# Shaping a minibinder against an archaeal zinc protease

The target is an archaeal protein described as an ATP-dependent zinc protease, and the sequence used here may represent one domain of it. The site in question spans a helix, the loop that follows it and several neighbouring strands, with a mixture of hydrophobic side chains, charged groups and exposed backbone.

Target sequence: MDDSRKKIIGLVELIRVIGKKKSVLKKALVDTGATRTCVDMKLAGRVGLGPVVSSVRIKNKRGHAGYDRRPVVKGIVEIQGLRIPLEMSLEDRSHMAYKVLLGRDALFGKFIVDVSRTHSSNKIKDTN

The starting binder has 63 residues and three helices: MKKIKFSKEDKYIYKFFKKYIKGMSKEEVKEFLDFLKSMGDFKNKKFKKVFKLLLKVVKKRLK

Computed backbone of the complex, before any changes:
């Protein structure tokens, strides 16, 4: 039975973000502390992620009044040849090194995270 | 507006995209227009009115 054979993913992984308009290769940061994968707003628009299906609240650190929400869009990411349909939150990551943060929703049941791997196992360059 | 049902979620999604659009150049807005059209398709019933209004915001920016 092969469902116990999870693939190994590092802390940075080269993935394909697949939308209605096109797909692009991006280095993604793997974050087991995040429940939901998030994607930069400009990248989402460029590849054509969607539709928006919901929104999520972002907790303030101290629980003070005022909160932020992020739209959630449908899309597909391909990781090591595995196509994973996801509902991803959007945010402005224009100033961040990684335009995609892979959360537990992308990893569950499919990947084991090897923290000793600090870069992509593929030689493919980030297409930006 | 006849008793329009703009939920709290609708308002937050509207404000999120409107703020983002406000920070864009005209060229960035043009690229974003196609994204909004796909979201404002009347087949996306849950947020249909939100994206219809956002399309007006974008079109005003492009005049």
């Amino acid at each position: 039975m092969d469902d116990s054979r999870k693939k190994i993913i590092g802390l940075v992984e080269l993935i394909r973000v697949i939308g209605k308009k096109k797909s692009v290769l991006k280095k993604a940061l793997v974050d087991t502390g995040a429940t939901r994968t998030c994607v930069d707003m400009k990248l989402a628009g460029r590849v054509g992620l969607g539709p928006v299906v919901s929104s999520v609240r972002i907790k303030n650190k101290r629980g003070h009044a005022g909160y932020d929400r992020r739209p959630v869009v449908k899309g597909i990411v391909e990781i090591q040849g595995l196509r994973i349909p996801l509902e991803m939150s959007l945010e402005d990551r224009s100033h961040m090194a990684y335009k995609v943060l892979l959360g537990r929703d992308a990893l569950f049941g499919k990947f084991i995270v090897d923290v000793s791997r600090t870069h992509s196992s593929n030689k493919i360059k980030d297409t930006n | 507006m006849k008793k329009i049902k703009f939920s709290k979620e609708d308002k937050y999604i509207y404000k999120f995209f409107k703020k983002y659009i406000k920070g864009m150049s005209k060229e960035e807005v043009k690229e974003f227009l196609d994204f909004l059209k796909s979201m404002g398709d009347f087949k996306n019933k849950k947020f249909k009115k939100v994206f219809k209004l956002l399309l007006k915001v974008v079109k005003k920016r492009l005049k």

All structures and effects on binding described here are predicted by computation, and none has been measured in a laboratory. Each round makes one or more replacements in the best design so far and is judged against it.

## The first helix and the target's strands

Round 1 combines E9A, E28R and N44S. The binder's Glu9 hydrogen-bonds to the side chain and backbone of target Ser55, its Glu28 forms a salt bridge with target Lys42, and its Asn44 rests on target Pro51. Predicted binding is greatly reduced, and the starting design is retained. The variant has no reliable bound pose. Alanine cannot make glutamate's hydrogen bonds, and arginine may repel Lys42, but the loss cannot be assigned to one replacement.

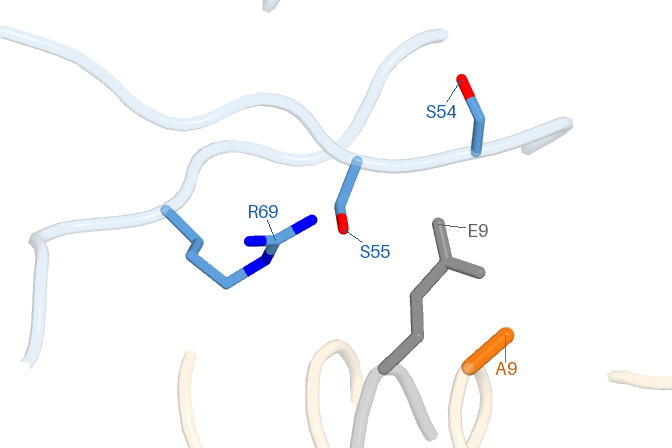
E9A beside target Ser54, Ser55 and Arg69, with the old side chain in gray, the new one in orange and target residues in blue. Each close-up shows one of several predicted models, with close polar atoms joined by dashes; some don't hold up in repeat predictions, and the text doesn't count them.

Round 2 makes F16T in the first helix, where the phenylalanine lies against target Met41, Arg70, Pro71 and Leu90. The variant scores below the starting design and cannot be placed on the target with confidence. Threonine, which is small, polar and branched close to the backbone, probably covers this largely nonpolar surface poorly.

+-------+

__YOUR GOAL__.
When the line containing "## The first helix and the target's strands" is reached, write out that line and each one after it exactly, ending with the last line of the records; pictures are not copied.

__RESULT FOR THIS EXERCISE__.
## The first helix and the target's strands

Round 1 combines E9A, E28R and N44S. The binder's Glu9 hydrogen-bonds to the side chain and backbone of target Ser55, its Glu28 forms a salt bridge with target Lys42, and its Asn44 rests on target Pro51. Predicted binding is greatly reduced, and the starting design is retained. The variant has no reliable bound pose. Alanine cannot make glutamate's hydrogen bonds, and arginine may repel Lys42, but the loss cannot be assigned to one replacement.

E9A beside target Ser54, Ser55 and Arg69, with the old side chain in gray, the new one in orange and target residues in blue. Each close-up shows one of several predicted models, with close polar atoms joined by dashes; some don't hold up in repeat predictions, and the text doesn't count them.

Round 2 makes F16T in the first helix, where the phenylalanine lies against target Met41, Arg70, Pro71 and Leu90. The variant scores below the starting design and cannot be placed on the target with confidence. Threonine, which is small, polar and branched close to the backbone, probably covers this largely nonpolar surface poorly.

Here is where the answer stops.